Landa’s reflection underscores how the Hoover Presidential Foundation’s Research Travel Grants Program does more than support research; it fosters collaboration between scholars and archivists, ensuring that primary sources continue to spark discovery and dialogue.

A Committee of Academic Excellence

Oversight for the Travel Grants Program rests with a committee composed of Hoover Presidential Foundation Trustees and academic members. Academic representatives, typically four to six scholars, hail from colleges and universities across the United States, with at least one from an Iowa institution. Each member serves a three-year term, renewable once, ensuring both continuity and fresh perspectives.

Evaluating Impact

The committee assesses proposals with two central questions in mind:

  1. Is the funding request proportionate to the research resources available at the Library?
  2. How does the project advance historical knowledge?

Beyond academic rigor, the Foundation seeks projects that have a public impact—publications, exhibitions, performances, or educational programs that ensure Hoover’s humanitarian and political legacy continues to inspire new audiences worldwide.

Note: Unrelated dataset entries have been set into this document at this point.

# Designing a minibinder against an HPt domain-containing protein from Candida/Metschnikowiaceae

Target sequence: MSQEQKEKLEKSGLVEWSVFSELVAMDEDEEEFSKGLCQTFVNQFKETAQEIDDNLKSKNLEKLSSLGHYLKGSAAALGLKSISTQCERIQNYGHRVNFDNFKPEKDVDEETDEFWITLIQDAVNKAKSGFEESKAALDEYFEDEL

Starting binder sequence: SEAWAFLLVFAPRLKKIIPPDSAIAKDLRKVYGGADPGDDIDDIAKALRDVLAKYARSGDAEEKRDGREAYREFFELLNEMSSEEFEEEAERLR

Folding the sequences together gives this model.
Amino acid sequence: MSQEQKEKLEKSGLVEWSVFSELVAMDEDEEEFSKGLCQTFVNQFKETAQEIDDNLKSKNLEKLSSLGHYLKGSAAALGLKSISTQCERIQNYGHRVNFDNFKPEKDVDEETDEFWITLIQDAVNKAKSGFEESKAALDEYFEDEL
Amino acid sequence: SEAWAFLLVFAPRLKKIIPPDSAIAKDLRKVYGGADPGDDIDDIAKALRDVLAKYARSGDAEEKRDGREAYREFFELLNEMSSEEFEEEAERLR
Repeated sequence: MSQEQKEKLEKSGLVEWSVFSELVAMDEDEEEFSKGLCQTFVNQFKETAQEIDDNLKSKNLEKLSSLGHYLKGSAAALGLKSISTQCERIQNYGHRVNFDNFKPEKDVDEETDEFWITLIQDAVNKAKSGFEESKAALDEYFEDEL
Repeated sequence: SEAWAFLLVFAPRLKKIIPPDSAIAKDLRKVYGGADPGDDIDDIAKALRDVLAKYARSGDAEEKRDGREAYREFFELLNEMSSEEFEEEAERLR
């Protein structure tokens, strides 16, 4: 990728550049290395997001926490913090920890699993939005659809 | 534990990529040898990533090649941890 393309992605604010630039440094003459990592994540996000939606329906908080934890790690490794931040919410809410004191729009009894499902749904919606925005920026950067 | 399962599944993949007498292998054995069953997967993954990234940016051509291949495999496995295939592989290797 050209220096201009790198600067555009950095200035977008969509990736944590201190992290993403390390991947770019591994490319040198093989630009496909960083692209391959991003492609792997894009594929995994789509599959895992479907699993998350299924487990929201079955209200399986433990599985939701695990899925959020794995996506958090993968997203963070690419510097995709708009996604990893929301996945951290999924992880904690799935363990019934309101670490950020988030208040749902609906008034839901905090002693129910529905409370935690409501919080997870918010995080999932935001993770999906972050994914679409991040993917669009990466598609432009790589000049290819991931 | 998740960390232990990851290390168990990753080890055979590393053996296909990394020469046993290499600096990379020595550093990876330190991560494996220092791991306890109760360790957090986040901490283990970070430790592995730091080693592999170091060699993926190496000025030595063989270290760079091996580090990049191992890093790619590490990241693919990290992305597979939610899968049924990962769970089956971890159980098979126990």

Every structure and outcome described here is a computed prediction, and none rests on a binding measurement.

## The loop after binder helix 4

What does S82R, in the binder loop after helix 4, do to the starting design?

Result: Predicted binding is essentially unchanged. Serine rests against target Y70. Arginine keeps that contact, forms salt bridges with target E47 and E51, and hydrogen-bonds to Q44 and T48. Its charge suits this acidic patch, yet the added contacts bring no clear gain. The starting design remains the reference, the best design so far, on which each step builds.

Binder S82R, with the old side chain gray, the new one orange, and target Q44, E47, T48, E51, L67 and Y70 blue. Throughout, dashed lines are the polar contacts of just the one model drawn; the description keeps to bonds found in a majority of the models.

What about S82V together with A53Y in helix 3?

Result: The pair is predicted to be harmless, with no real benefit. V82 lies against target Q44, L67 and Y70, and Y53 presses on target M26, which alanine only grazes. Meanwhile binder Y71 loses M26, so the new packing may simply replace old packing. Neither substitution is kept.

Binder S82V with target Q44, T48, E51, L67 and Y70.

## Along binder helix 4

A Commitment to the Future

Over the decades, the Hoover Presidential Foundation’s Research Travel Grants have empowered scholars to uncover new perspectives on U.S. history, humanitarianism, and international policy. From examining early atomic science to reinterpreting global relief efforts, these projects continue to reveal the enduring relevance of the Hoover legacy.

In bridging past and present, the Foundation reaffirms its commitment to scholarship that not only preserves history but brings it vividly to life.